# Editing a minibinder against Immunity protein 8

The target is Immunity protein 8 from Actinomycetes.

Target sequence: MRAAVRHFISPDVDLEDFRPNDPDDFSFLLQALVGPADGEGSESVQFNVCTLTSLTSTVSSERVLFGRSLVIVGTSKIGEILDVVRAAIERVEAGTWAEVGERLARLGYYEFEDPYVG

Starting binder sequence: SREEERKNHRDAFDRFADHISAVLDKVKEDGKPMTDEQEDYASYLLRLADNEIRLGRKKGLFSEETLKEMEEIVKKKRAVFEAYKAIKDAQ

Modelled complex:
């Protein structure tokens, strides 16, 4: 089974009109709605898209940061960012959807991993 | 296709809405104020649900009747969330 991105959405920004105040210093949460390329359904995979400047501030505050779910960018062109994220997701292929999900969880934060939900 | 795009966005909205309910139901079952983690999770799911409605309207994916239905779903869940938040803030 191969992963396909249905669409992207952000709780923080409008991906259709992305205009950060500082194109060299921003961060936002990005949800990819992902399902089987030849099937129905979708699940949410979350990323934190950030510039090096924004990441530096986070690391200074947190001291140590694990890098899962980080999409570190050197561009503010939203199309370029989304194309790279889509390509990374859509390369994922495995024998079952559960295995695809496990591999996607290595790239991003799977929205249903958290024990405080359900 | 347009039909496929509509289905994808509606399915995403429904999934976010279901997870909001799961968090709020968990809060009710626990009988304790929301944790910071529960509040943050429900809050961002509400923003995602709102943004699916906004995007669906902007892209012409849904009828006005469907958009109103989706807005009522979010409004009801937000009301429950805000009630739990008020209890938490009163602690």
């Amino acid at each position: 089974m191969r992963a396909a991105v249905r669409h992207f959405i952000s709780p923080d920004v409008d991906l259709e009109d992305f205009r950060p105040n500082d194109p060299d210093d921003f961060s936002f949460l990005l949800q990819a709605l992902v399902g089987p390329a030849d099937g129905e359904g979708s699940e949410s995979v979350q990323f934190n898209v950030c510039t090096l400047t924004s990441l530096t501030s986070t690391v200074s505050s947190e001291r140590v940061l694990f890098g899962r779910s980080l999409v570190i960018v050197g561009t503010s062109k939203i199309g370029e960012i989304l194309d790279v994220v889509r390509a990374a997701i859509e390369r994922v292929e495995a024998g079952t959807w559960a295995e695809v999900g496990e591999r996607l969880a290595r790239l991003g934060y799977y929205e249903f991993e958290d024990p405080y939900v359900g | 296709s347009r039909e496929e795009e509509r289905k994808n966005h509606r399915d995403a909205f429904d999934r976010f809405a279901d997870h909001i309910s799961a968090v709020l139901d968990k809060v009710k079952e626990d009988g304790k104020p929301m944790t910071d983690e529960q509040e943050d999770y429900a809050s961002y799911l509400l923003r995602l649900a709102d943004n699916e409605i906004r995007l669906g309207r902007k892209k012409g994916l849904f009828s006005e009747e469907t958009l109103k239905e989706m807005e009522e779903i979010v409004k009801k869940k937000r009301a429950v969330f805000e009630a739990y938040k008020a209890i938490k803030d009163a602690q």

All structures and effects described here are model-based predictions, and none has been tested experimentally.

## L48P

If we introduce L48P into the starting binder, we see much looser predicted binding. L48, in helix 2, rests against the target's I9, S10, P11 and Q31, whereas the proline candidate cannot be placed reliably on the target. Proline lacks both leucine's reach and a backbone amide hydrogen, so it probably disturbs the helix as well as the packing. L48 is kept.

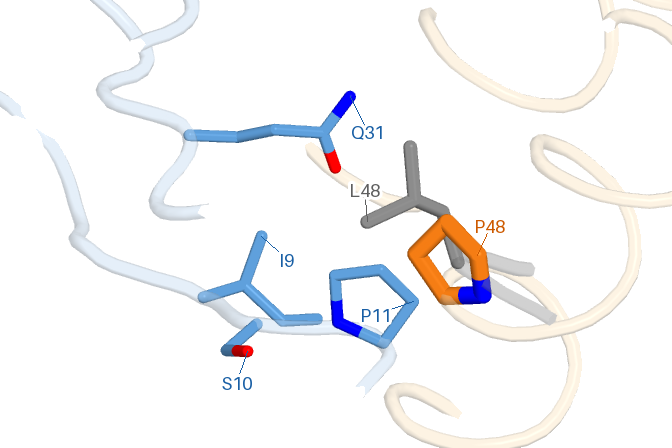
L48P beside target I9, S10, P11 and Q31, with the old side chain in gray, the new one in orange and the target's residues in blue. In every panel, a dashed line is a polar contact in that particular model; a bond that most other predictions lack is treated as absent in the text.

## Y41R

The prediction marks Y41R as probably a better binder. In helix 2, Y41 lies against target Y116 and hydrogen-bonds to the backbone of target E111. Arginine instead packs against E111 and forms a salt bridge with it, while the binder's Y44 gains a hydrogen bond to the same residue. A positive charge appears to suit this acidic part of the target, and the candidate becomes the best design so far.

Assignment:
Images are to be omitted; repeat the remaining data above exactly.

Solved exercise:
# Editing a minibinder against Immunity protein 8

The target is Immunity protein 8 from Actinomycetes.

Target sequence: MRAAVRHFISPDVDLEDFRPNDPDDFSFLLQALVGPADGEGSESVQFNVCTLTSLTSTVSSERVLFGRSLVIVGTSKIGEILDVVRAAIERVEAGTWAEVGERLARLGYYEFEDPYVG

Starting binder sequence: SREEERKNHRDAFDRFADHISAVLDKVKEDGKPMTDEQEDYASYLLRLADNEIRLGRKKGLFSEETLKEMEEIVKKKRAVFEAYKAIKDAQ

Modelled complex:
């Protein structure tokens, strides 16, 4: 089974009109709605898209940061960012959807991993 | 296709809405104020649900009747969330 991105959405920004105040210093949460390329359904995979400047501030505050779910960018062109994220997701292929999900969880934060939900 | 795009966005909205309910139901079952983690999770799911409605309207994916239905779903869940938040803030 191969992963396909249905669409992207952000709780923080409008991906259709992305205009950060500082194109060299921003961060936002990005949800990819992902399902089987030849099937129905979708699940949410979350990323934190950030510039090096924004990441530096986070690391200074947190001291140590694990890098899962980080999409570190050197561009503010939203199309370029989304194309790279889509390509990374859509390369994922495995024998079952559960295995695809496990591999996607290595790239991003799977929205249903958290024990405080359900 | 347009039909496929509509289905994808509606399915995403429904999934976010279901997870909001799961968090709020968990809060009710626990009988304790929301944790910071529960509040943050429900809050961002509400923003995602709102943004699916906004995007669906902007892209012409849904009828006005469907958009109103989706807005009522979010409004009801937000009301429950805000009630739990008020209890938490009163602690």
């Amino acid at each position: 089974m191969r992963a396909a991105v249905r669409h992207f959405i952000s709780p923080d920004v409008d991906l259709e009109d992305f205009r950060p105040n500082d194109p060299d210093d921003f961060s936002f949460l990005l949800q990819a709605l992902v399902g089987p390329a030849d099937g129905e359904g979708s699940e949410s995979v979350q990323f934190n898209v950030c510039t090096l400047t924004s990441l530096t501030s986070t690391v200074s505050s947190e001291r140590v940061l694990f890098g899962r779910s980080l999409v570190i960018v050197g561009t503010s062109k939203i199309g370029e960012i989304l194309d790279v994220v889509r390509a990374a997701i859509e390369r994922v292929e495995a024998g079952t959807w559960a295995e695809v999900g496990e591999r996607l969880a290595r790239l991003g934060y799977y929205e249903f991993e958290d024990p405080y939900v359900g | 296709s347009r039909e496929e795009e509509r289905k994808n966005h509606r399915d995403a909205f429904d999934r976010f809405a279901d997870h909001i309910s799961a968090v709020l139901d968990k809060v009710k079952e626990d009988g304790k104020p929301m944790t910071d983690e529960q509040e943050d999770y429900a809050s961002y799911l509400l923003r995602l649900a709102d943004n699916e409605i906004r995007l669906g309207r902007k892209k012409g994916l849904f009828s006005e009747e469907t958009l109103k239905e989706m807005e009522e779903i979010v409004k009801k869940k937000r009301a429950v969330f805000e009630a739990y938040k008020a209890i938490k803030d009163a602690q």

All structures and effects described here are model-based predictions, and none has been tested experimentally.

## L48P

If we introduce L48P into the starting binder, we see much looser predicted binding. L48, in helix 2, rests against the target's I9, S10, P11 and Q31, whereas the proline candidate cannot be placed reliably on the target. Proline lacks both leucine's reach and a backbone amide hydrogen, so it probably disturbs the helix as well as the packing. L48 is kept.

L48P beside target I9, S10, P11 and Q31, with the old side chain in gray, the new one in orange and the target's residues in blue. In every panel, a dashed line is a polar contact in that particular model; a bond that most other predictions lack is treated as absent in the text.

## Y41R

The prediction marks Y41R as probably a better binder. In helix 2, Y41 lies against target Y116 and hydrogen-bonds to the backbone of target E111. Arginine instead packs against E111 and forms a salt bridge with it, while the binder's Y44 gains a hydrogen bond to the same residue. A positive charge appears to suit this acidic part of the target, and the candidate becomes the best design so far.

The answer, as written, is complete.